What this task involves -> In the records below, find the line containing "Q105H laid onto", then reproduce that line and every one after it to the end, exactly and alone.

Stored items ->
[Start of Attachment]

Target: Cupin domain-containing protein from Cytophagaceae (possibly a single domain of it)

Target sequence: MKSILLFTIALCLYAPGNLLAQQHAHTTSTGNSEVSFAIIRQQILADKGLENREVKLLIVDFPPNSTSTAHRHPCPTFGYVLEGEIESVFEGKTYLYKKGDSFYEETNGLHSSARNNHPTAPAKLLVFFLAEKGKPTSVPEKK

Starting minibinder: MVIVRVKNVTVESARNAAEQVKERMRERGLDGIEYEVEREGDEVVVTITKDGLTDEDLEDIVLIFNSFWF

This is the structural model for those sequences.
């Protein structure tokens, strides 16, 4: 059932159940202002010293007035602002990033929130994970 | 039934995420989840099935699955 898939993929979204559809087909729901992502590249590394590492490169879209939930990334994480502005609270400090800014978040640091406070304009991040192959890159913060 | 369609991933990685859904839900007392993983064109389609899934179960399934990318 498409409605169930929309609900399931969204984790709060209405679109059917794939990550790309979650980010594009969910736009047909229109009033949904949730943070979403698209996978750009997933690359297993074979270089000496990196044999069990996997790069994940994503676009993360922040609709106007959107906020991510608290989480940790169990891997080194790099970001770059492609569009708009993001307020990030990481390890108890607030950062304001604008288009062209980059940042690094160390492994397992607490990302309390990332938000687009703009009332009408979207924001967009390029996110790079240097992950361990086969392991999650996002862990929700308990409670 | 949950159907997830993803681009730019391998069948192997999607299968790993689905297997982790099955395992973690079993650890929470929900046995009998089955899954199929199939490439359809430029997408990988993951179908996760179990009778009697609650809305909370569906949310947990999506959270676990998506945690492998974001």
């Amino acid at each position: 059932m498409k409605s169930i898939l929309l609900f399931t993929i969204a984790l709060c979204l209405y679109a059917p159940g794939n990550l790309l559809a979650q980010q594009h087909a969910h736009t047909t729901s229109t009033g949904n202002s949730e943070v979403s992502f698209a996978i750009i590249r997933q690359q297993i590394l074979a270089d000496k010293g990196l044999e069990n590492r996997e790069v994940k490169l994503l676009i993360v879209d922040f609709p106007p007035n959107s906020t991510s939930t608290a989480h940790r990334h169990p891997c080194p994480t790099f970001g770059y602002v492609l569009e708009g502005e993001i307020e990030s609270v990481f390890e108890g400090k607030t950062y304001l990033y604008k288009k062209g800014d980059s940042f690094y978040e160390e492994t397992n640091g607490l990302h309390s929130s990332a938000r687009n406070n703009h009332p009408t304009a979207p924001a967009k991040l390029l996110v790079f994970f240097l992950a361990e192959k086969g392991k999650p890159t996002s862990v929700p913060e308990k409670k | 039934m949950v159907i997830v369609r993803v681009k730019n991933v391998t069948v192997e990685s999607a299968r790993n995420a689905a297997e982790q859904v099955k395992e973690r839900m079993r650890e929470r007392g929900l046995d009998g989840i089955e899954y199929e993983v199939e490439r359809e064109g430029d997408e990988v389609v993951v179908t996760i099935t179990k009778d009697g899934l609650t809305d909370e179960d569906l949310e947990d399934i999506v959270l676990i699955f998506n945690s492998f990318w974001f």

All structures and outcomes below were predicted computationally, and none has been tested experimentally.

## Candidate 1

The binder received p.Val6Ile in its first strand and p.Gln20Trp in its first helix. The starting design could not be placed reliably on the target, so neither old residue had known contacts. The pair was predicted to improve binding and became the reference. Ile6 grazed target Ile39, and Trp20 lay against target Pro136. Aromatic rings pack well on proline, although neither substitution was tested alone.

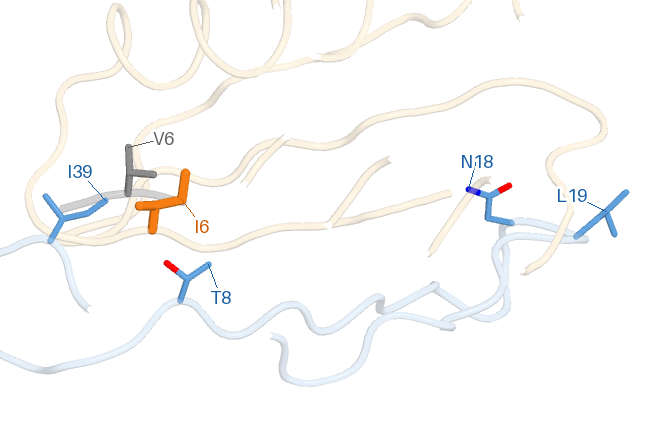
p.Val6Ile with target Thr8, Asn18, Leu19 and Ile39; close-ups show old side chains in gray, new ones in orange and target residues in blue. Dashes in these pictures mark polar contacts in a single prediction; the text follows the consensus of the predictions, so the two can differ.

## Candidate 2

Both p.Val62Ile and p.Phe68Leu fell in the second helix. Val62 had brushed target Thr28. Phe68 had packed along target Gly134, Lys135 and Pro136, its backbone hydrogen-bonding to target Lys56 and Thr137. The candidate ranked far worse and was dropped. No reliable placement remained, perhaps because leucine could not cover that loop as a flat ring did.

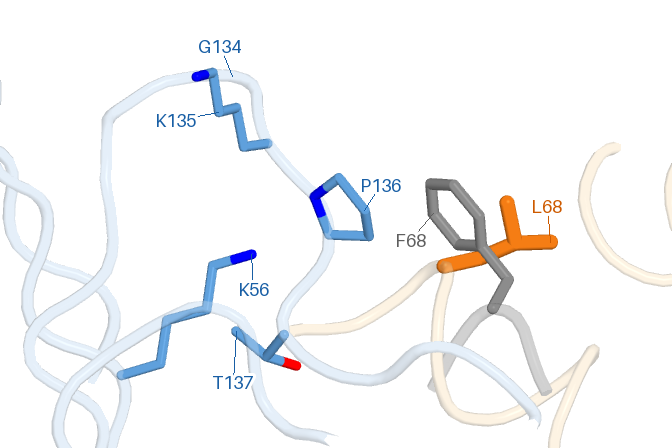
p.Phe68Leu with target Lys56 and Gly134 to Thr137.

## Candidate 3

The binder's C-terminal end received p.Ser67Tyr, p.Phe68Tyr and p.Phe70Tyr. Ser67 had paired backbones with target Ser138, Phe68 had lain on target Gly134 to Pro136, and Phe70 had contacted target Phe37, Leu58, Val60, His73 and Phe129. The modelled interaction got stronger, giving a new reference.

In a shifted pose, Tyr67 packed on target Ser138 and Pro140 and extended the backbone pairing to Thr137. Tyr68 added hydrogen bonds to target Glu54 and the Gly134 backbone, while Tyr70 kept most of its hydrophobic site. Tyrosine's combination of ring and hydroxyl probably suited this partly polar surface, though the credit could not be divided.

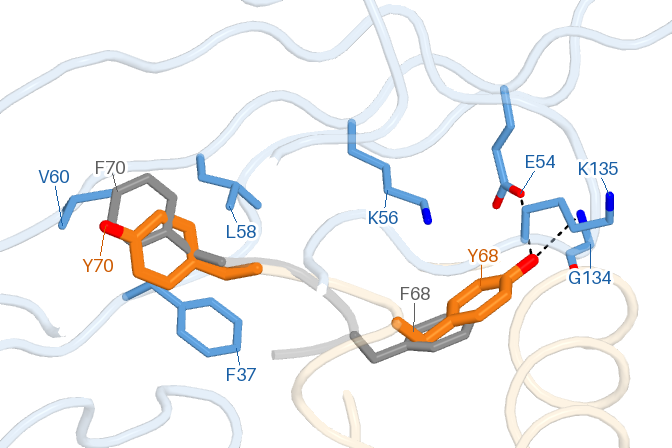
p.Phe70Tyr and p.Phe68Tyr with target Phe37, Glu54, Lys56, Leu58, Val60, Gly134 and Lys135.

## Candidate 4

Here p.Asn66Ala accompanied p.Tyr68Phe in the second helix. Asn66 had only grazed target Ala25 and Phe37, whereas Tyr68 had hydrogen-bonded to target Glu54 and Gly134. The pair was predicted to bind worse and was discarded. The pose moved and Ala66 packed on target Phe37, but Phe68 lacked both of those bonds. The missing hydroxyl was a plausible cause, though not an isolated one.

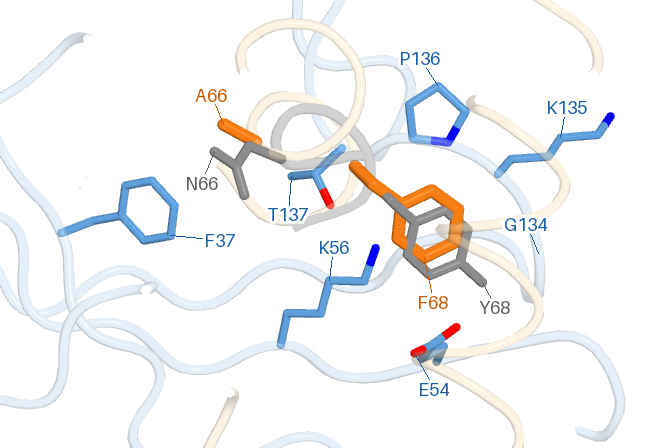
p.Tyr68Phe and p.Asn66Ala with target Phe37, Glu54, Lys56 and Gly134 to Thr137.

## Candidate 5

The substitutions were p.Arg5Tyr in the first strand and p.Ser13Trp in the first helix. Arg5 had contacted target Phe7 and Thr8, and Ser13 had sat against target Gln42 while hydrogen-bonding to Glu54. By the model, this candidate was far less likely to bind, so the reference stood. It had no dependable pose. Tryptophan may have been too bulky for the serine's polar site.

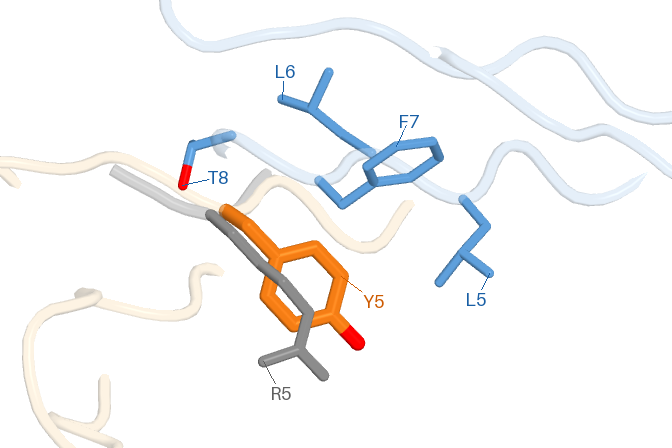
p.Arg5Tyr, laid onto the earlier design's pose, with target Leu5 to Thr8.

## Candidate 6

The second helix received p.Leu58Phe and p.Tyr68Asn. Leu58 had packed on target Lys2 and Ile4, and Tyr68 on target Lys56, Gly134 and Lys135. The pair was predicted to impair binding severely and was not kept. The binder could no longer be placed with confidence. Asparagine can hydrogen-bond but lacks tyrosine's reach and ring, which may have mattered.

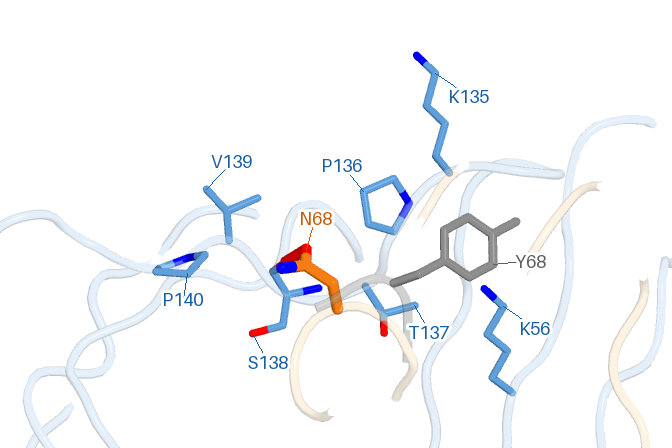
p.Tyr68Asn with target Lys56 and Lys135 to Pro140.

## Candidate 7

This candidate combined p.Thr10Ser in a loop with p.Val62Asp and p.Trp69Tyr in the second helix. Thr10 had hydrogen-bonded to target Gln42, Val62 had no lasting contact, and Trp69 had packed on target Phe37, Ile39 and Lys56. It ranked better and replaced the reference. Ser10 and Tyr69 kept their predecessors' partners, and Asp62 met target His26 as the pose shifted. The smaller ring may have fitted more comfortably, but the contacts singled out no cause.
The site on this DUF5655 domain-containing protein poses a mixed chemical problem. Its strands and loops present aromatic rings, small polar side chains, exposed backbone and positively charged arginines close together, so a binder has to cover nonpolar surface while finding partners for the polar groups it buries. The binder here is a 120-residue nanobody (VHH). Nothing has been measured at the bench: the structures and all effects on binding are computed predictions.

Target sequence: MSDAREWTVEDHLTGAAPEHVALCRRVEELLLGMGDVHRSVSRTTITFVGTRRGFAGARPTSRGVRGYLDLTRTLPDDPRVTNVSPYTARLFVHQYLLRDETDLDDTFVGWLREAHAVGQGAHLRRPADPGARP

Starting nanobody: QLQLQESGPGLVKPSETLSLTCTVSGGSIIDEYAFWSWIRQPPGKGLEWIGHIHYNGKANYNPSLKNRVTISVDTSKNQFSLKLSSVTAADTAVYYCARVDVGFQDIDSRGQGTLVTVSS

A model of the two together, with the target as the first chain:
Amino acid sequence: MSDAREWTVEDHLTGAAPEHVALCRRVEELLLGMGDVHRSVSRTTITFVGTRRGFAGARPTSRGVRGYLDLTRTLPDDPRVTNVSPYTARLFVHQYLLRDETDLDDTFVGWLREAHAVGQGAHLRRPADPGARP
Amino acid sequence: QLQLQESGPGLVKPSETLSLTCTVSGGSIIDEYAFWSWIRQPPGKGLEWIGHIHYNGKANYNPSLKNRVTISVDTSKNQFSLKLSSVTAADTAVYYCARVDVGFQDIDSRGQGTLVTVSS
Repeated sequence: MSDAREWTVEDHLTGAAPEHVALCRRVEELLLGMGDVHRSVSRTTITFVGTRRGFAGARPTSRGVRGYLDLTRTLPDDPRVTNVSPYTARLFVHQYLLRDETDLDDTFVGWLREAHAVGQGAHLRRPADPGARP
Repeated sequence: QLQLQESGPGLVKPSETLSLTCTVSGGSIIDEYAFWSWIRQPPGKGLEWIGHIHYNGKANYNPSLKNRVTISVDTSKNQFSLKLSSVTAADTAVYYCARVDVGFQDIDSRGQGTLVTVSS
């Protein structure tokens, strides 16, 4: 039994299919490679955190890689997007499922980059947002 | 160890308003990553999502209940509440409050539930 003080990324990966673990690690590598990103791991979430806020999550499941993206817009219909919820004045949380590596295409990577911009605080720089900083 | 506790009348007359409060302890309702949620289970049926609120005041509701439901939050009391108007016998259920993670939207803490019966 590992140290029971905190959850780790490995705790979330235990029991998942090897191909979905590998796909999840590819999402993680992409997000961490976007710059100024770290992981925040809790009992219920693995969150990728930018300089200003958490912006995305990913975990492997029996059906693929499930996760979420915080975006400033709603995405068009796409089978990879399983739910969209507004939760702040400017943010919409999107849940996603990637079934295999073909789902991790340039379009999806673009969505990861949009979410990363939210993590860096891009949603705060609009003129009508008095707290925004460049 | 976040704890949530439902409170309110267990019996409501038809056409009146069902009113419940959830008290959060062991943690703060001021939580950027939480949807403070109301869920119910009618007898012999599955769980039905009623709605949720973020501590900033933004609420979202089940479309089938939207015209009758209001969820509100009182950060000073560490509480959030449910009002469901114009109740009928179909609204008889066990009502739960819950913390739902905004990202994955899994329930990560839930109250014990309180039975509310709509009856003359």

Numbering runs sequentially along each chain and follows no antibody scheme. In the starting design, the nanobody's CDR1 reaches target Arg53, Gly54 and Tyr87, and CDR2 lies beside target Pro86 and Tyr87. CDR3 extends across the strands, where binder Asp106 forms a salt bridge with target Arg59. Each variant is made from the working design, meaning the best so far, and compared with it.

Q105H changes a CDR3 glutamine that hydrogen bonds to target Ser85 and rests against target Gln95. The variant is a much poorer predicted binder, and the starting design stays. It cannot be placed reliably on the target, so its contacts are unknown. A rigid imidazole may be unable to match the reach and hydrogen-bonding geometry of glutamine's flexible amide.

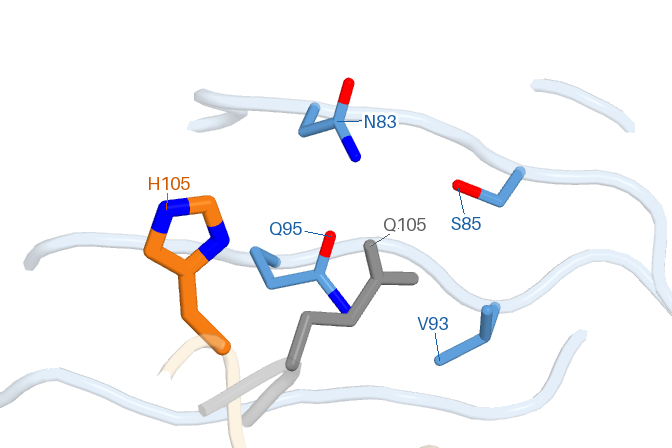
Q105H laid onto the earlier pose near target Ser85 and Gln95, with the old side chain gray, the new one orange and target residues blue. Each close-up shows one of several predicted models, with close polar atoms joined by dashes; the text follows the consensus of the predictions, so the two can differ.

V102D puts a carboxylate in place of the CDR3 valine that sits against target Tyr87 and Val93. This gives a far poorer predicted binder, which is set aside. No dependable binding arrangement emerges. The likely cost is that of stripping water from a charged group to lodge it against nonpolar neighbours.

[End of Attachment]

Exercise response ->
Q105H laid onto the earlier pose near target Ser85 and Gln95, with the old side chain gray, the new one orange and target residues blue. Each close-up shows one of several predicted models, with close polar atoms joined by dashes; the text follows the consensus of the predictions, so the two can differ.

V102D puts a carboxylate in place of the CDR3 valine that sits against target Tyr87 and Val93. This gives a far poorer predicted binder, which is set aside. No dependable binding arrangement emerges. The likely cost is that of stripping water from a charged group to lodge it against nonpolar neighbours.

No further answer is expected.